### WHAT THE TASK ASKS
From the entries, copy every line that carries the string "steady".

### Records from a dataset
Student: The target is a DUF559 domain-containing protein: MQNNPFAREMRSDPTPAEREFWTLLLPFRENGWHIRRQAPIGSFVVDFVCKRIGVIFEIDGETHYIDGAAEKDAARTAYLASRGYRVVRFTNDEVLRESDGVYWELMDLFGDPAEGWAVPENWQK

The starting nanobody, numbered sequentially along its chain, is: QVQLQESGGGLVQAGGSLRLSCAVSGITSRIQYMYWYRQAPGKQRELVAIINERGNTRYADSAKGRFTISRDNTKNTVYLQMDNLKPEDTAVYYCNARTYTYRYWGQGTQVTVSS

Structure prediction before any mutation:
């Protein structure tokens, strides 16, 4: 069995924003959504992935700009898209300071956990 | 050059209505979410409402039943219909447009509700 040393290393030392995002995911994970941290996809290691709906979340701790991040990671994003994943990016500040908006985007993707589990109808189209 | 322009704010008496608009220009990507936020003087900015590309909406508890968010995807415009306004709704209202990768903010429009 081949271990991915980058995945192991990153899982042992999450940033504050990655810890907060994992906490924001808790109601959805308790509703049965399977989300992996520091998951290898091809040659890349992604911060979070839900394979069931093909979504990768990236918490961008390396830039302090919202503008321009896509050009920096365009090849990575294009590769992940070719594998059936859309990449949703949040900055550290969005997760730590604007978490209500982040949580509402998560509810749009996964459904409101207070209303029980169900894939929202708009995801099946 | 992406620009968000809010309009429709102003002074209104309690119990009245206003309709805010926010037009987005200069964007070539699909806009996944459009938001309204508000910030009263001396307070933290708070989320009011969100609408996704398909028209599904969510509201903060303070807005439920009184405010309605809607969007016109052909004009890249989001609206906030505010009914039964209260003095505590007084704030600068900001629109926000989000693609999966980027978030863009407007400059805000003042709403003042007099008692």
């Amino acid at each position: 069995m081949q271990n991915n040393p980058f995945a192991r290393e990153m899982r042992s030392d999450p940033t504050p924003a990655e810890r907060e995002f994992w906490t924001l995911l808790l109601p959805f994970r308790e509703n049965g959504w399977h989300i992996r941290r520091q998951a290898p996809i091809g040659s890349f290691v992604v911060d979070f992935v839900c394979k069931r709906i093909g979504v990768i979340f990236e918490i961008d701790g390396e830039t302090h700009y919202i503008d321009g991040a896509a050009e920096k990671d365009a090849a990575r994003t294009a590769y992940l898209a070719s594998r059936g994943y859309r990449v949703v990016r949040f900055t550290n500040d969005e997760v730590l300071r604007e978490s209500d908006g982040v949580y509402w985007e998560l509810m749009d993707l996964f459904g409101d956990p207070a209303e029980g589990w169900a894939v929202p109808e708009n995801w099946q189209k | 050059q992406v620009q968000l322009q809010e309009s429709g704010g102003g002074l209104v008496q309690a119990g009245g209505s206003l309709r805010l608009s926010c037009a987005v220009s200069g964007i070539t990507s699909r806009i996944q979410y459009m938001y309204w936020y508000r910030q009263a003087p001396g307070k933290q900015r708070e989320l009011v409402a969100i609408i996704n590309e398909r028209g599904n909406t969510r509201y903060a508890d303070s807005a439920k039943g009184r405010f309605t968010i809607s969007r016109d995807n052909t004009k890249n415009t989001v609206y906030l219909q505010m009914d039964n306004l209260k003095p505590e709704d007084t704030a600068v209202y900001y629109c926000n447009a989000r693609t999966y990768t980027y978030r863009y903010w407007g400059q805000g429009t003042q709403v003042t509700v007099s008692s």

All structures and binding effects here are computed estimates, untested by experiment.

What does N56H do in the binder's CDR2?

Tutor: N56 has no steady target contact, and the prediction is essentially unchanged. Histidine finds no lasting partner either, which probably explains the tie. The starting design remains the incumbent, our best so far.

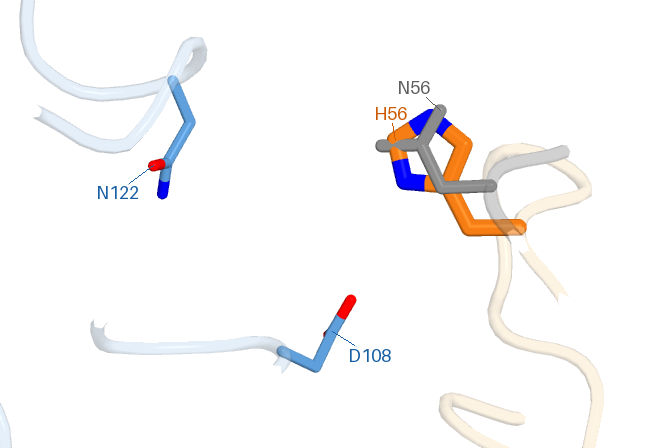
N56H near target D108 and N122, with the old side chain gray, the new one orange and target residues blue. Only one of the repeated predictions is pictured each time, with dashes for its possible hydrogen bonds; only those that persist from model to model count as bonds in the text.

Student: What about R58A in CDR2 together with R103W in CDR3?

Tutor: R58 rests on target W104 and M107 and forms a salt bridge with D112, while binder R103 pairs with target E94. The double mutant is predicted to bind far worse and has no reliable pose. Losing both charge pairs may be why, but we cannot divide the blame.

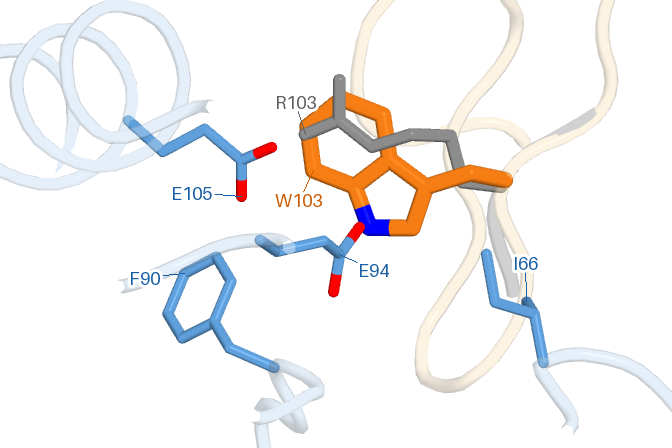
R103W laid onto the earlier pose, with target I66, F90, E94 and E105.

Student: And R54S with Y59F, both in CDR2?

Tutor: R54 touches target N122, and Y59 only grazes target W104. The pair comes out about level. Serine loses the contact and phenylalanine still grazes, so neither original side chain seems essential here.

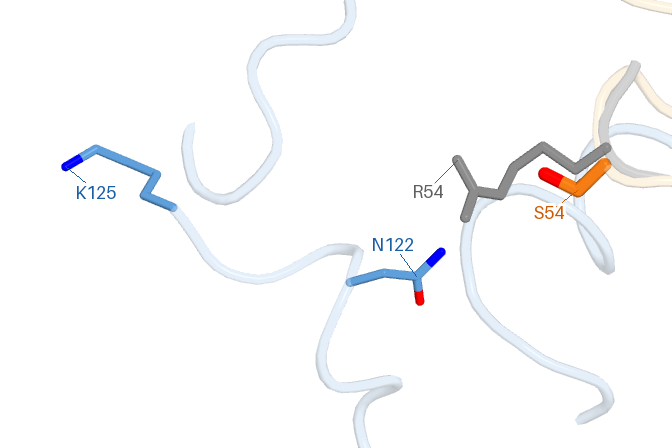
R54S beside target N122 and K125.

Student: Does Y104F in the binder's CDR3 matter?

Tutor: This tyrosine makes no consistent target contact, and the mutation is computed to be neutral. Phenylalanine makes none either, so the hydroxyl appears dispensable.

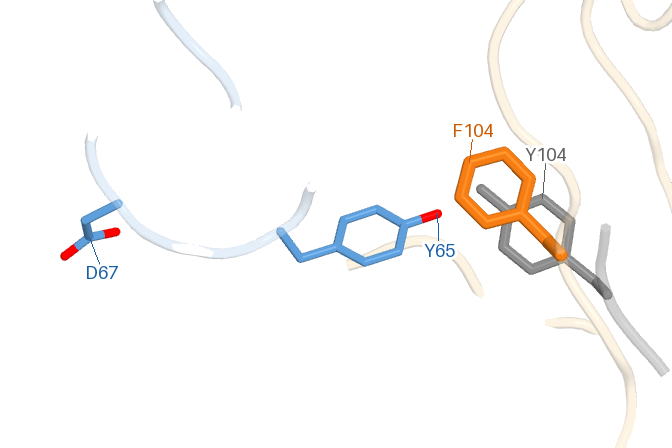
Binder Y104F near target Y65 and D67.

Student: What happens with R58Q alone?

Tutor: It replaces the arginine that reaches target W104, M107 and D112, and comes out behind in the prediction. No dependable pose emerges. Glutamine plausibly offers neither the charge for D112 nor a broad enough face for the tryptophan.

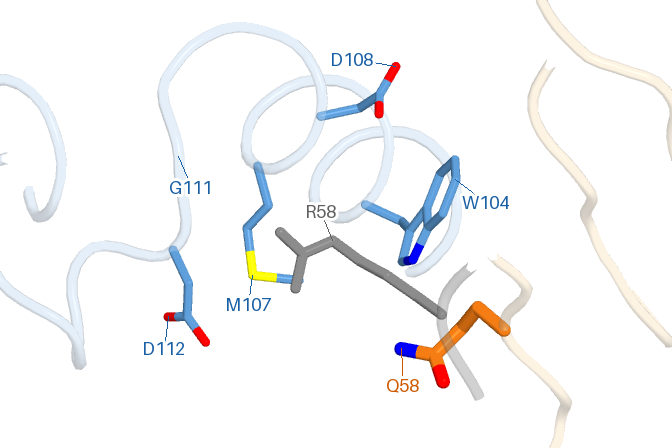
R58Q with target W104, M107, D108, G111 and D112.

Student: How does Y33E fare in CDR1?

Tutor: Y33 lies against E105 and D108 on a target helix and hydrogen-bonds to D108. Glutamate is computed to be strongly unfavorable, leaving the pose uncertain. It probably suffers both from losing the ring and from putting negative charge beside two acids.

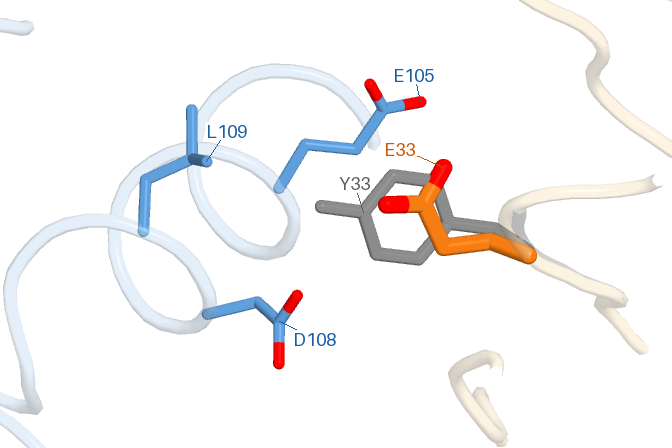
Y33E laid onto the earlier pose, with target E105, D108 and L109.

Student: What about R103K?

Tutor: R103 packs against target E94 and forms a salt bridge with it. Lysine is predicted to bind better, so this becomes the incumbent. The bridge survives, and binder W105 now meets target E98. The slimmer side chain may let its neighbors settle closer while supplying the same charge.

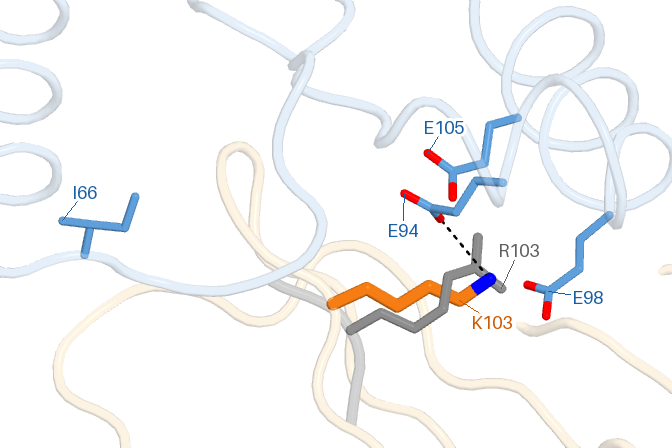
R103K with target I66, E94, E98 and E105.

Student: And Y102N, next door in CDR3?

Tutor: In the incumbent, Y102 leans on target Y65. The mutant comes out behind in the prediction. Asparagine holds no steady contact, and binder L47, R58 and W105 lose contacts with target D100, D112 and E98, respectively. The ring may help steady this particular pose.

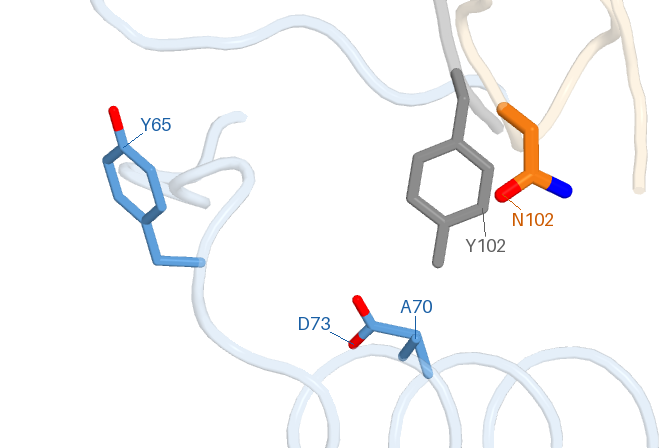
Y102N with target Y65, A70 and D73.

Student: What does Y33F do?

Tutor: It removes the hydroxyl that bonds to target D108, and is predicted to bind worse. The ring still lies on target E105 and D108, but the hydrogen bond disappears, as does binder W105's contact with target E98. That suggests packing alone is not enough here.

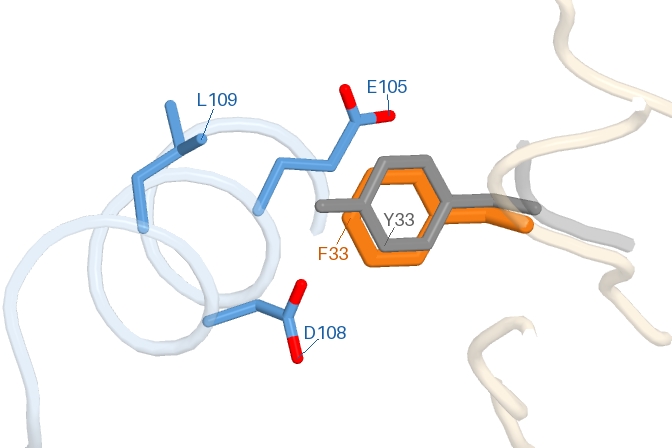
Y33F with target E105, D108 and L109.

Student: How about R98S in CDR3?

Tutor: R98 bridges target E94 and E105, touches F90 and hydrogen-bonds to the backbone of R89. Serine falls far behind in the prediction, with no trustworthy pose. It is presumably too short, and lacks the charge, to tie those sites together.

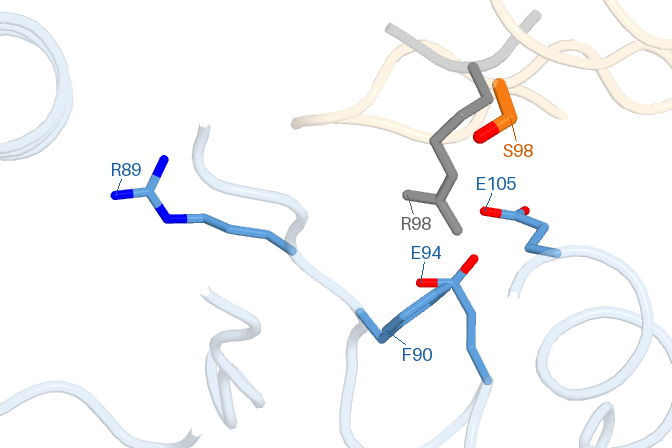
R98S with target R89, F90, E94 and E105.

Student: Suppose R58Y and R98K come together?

### PROBLEM SOLUTION
Tutor: N56 has no steady target contact, and the prediction is essentially unchanged. Histidine finds no lasting partner either, which probably explains the tie. The starting design remains the incumbent, our best so far.
Tutor: In the incumbent, Y102 leans on target Y65. The mutant comes out behind in the prediction. Asparagine holds no steady contact, and binder L47, R58 and W105 lose contacts with target D100, D112 and E98, respectively. The ring may help steady this particular pose.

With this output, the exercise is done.